::: DATA SHOWN

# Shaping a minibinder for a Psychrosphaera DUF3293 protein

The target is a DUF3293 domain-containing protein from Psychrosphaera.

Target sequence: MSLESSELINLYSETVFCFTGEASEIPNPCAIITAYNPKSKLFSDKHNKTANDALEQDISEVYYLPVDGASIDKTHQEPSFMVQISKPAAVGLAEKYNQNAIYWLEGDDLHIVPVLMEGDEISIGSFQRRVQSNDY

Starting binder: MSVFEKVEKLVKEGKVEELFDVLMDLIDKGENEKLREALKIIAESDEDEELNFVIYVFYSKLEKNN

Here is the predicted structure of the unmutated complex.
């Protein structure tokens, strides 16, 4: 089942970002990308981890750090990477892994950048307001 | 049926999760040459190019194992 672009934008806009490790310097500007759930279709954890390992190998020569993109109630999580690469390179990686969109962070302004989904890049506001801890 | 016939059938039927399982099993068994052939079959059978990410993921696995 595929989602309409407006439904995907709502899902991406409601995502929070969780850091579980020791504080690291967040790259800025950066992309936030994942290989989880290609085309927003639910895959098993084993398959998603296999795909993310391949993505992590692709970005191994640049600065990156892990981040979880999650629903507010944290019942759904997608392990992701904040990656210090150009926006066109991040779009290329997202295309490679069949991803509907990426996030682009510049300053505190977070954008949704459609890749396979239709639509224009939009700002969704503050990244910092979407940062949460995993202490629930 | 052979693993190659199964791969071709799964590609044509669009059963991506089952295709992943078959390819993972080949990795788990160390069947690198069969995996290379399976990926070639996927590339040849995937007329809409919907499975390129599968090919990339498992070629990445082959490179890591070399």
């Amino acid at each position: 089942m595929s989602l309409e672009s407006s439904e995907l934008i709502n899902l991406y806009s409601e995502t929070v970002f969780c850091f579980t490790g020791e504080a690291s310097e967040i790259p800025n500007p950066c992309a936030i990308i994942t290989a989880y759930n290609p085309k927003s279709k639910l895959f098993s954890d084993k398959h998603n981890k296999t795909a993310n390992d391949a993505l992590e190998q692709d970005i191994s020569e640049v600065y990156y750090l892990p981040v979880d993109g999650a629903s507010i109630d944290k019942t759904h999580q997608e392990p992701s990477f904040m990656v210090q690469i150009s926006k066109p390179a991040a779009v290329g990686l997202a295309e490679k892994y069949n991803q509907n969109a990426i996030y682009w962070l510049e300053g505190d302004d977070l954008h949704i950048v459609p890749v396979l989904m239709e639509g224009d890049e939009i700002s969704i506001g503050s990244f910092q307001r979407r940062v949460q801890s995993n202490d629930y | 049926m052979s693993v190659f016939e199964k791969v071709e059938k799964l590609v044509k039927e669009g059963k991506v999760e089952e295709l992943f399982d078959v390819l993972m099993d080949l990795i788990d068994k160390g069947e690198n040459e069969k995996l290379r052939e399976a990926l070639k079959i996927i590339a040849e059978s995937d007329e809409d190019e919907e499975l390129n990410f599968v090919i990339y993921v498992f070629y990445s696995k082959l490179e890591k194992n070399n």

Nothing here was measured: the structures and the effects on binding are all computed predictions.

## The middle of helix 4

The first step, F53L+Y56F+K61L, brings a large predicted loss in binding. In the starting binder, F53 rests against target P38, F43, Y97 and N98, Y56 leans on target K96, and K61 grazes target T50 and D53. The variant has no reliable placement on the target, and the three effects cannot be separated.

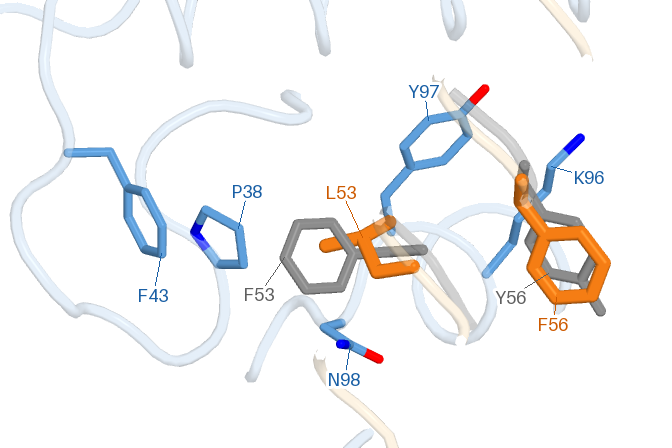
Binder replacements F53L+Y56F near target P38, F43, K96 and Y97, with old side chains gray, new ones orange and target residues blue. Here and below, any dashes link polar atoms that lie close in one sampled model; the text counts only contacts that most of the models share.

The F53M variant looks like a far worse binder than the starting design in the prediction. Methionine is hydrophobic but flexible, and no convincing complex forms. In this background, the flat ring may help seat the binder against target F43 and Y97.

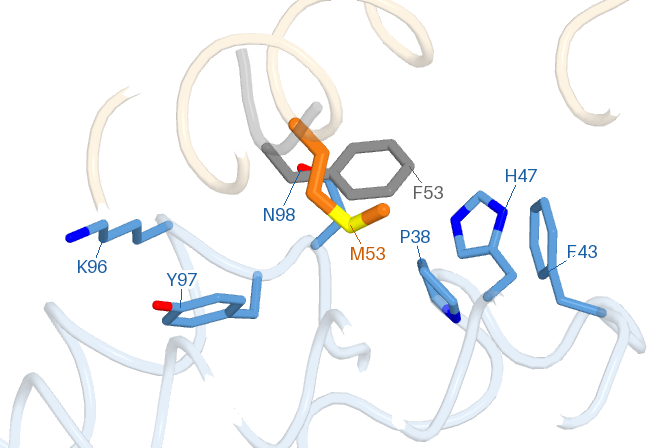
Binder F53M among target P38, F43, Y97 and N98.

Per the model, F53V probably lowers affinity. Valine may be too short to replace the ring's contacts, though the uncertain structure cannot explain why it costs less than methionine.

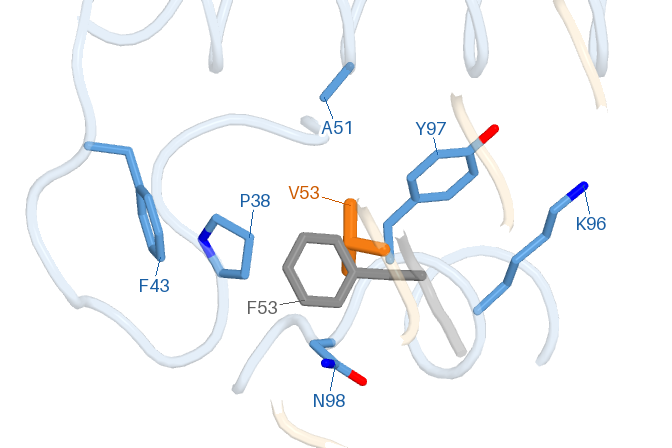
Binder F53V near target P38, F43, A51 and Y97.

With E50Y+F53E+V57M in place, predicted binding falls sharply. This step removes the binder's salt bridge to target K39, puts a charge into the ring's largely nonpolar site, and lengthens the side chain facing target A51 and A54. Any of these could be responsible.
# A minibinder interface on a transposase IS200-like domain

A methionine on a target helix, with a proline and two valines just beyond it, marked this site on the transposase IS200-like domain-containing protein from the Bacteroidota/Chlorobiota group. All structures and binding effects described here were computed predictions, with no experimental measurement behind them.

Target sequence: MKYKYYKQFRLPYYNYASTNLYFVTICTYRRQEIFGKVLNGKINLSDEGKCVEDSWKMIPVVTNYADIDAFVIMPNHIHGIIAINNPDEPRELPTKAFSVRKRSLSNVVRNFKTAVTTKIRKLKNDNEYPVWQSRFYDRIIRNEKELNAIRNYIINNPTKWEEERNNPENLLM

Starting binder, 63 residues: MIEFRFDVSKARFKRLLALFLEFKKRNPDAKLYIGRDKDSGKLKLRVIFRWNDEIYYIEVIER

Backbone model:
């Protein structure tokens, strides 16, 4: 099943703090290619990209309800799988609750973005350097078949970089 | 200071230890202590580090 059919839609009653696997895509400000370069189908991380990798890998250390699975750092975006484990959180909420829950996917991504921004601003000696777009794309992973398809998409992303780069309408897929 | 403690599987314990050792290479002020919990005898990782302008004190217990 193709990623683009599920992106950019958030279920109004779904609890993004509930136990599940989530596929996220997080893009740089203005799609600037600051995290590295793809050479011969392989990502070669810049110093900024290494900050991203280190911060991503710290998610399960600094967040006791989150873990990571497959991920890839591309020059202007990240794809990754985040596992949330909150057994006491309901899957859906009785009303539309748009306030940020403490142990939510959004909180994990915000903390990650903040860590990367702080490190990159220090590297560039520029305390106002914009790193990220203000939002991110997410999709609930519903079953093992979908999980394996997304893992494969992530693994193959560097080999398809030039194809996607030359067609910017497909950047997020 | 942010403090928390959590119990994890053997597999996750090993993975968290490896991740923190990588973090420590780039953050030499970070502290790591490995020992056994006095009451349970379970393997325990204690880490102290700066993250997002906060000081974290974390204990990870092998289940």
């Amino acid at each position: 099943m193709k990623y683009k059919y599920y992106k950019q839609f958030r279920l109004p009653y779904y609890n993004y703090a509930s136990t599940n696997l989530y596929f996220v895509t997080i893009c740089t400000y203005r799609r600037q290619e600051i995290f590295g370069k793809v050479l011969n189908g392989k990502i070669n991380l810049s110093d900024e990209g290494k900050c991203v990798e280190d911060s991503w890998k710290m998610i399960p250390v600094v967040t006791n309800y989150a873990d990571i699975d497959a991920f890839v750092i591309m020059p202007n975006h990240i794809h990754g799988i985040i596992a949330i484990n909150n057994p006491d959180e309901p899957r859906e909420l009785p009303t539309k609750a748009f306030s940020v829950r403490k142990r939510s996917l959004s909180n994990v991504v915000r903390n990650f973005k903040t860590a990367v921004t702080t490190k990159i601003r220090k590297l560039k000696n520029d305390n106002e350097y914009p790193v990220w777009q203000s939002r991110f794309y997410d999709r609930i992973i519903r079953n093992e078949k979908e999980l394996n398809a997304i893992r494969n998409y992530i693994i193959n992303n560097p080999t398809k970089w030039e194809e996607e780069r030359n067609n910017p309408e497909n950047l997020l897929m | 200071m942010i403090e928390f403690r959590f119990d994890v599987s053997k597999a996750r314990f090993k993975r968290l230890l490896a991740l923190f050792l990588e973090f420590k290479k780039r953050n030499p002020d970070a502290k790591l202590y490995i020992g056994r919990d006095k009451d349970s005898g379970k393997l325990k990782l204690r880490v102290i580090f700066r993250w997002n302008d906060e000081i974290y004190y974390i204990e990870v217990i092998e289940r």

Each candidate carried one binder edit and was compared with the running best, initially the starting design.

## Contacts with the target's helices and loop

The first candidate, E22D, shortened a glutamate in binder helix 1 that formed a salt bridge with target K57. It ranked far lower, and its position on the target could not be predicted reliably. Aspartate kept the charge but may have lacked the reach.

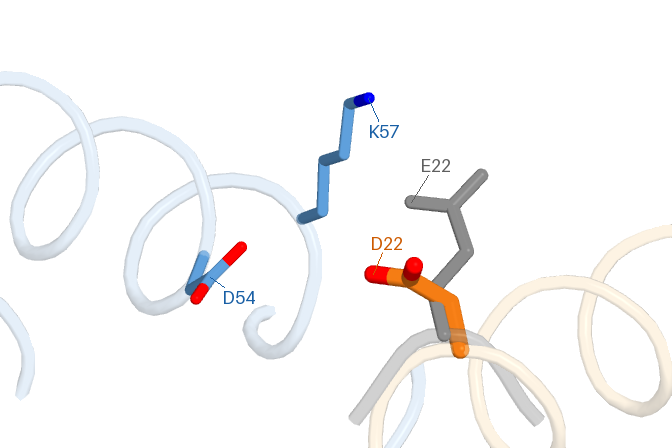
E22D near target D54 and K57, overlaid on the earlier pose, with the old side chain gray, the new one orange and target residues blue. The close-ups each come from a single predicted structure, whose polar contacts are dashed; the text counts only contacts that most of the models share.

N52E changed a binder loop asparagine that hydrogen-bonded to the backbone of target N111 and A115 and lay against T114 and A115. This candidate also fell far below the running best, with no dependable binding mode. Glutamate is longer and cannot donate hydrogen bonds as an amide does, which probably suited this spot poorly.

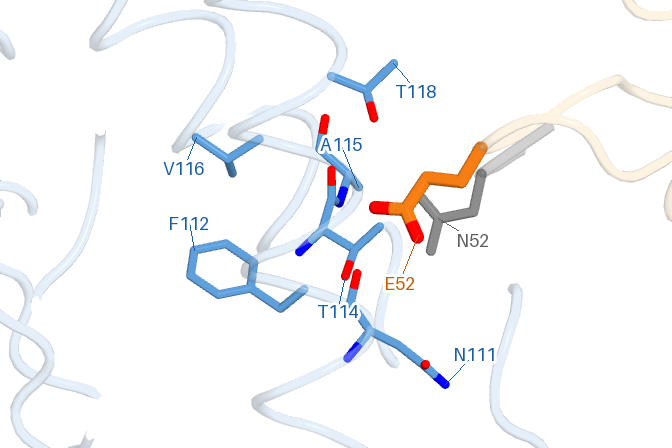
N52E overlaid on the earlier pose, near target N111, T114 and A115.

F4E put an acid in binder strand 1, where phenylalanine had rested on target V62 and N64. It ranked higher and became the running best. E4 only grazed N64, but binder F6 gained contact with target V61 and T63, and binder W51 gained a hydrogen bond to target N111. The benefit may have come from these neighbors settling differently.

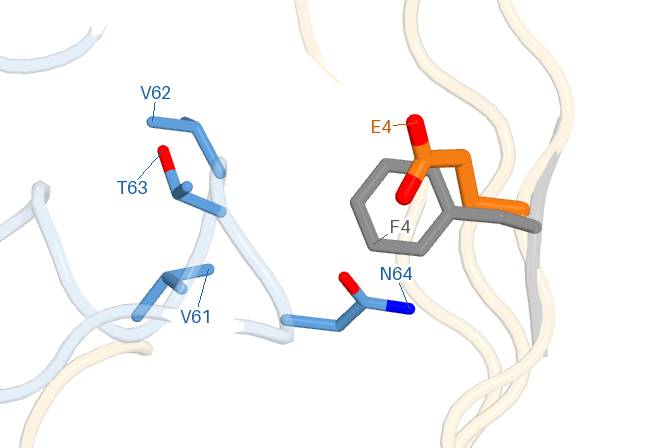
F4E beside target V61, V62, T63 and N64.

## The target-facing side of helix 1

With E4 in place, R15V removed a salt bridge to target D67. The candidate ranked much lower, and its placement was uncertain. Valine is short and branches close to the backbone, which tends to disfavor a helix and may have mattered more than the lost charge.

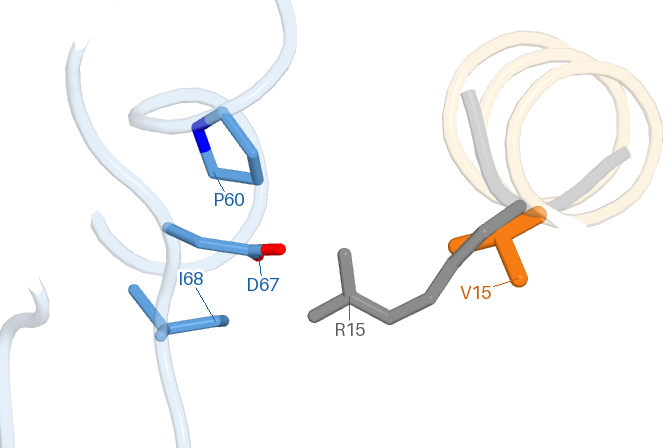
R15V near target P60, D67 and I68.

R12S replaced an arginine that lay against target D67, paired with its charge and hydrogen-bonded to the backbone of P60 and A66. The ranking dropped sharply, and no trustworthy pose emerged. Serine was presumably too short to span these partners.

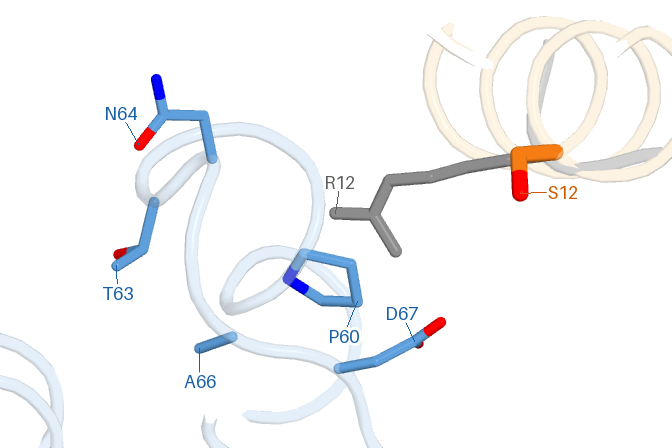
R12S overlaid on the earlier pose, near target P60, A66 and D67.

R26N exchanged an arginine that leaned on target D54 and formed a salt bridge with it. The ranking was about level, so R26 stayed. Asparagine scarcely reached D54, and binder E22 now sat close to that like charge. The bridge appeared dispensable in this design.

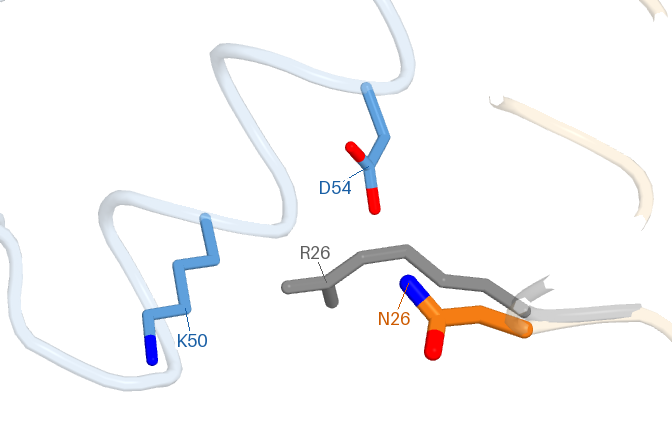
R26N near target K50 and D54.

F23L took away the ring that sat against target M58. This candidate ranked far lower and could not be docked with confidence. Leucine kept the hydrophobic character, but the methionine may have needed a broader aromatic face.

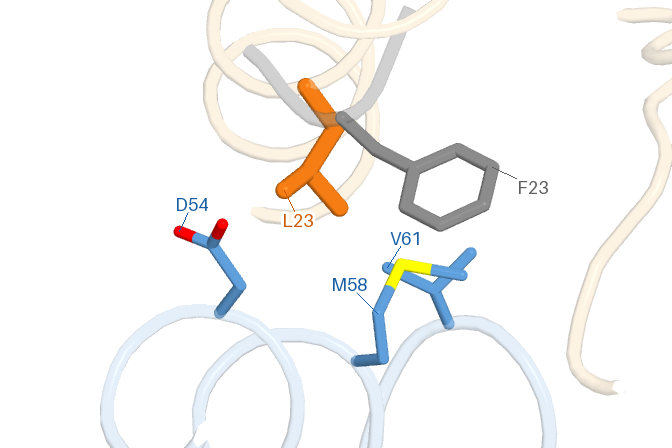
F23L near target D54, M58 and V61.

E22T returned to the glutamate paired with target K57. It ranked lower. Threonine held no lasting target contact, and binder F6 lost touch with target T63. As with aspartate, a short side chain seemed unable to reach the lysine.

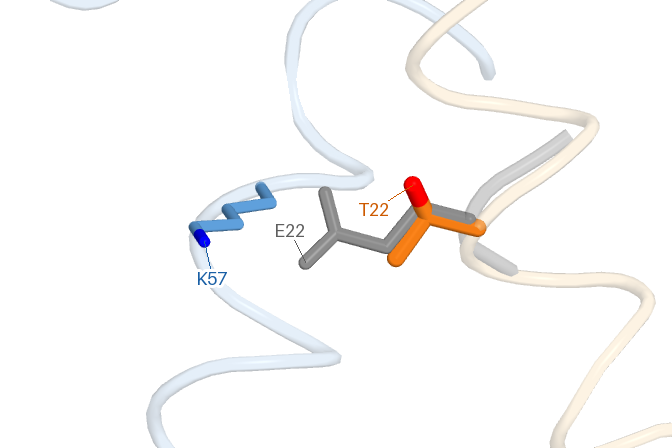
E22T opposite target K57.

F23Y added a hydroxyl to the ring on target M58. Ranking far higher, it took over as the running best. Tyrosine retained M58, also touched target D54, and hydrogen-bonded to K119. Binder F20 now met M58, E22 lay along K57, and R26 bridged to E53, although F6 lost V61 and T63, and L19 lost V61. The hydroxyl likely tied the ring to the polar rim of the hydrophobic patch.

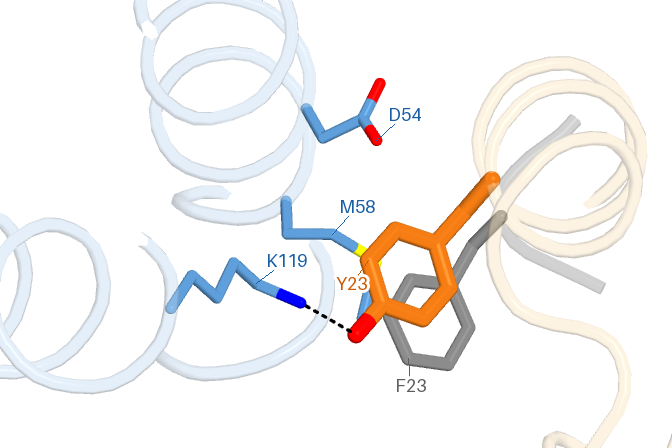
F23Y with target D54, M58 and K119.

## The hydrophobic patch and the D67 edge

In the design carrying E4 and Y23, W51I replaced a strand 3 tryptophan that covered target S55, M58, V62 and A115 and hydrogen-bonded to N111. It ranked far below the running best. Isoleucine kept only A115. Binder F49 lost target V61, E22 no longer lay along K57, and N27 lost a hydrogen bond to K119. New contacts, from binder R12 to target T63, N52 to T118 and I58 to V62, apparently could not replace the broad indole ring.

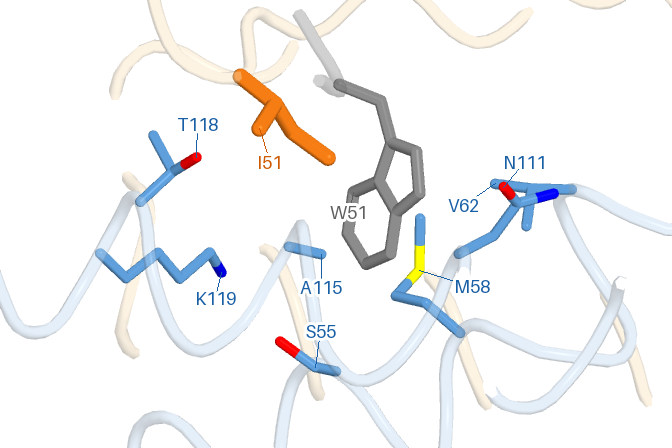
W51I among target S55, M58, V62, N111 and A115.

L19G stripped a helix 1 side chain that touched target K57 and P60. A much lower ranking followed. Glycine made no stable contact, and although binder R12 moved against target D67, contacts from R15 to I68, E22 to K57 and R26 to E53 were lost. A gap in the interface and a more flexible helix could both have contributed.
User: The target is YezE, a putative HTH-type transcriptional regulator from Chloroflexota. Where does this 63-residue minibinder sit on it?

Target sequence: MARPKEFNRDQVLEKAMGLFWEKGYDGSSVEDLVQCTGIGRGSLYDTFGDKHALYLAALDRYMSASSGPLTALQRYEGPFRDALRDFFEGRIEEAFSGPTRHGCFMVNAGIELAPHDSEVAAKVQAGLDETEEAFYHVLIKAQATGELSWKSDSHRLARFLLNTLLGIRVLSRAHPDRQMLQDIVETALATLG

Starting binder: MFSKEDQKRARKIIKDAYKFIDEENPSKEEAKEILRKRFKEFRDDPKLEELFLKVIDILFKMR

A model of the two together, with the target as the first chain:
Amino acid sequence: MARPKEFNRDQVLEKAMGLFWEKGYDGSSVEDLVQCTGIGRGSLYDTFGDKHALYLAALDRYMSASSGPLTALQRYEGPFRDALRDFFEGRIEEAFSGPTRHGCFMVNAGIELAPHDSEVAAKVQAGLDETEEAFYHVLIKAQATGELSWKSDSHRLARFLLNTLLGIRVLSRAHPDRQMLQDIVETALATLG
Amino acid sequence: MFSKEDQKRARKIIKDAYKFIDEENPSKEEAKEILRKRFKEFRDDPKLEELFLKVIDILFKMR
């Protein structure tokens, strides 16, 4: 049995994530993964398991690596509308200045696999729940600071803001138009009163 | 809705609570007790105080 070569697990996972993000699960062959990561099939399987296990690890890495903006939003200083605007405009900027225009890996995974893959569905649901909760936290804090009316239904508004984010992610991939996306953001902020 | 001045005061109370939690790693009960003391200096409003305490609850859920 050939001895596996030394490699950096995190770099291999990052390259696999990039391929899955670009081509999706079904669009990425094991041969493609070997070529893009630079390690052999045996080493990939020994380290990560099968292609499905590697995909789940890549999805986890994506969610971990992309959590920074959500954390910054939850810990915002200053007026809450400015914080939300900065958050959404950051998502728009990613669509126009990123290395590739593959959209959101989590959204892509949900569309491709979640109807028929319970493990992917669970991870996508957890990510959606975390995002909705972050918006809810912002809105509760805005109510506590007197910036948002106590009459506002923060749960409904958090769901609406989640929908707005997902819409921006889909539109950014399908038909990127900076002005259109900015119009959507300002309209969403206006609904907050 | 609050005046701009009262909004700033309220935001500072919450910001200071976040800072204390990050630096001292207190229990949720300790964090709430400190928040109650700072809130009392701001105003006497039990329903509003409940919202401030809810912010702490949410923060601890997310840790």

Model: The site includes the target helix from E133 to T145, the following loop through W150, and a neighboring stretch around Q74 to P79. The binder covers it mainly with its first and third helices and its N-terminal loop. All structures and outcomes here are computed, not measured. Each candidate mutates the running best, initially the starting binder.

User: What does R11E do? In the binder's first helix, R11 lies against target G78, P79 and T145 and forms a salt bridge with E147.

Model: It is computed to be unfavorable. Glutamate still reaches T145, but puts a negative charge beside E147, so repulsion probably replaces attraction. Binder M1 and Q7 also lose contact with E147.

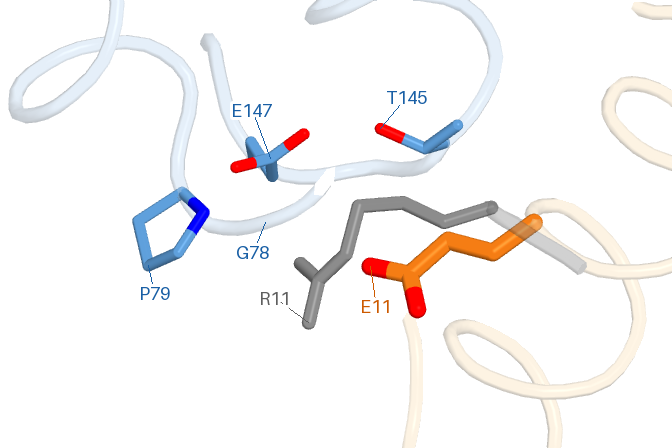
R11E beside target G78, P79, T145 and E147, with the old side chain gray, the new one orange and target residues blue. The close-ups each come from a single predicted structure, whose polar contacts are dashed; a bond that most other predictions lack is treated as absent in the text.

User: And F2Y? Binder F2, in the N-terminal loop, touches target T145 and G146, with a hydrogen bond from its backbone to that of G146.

::::::

• [TASK REQUIREMENTS]: In the listing above, find the line with "User: What does" and the line with "Model: It is"; set down exactly those two lines and every line between them, nothing more.

• [ANSWER AREA]:
User: What does R11E do? In the binder's first helix, R11 lies against target G78, P79 and T145 and forms a salt bridge with E147.

Model: It is computed to be unfavorable. Glutamate still reaches T145, but puts a negative charge beside E147, so repulsion probably replaces attraction. Binder M1 and Q7 also lose contact with E147.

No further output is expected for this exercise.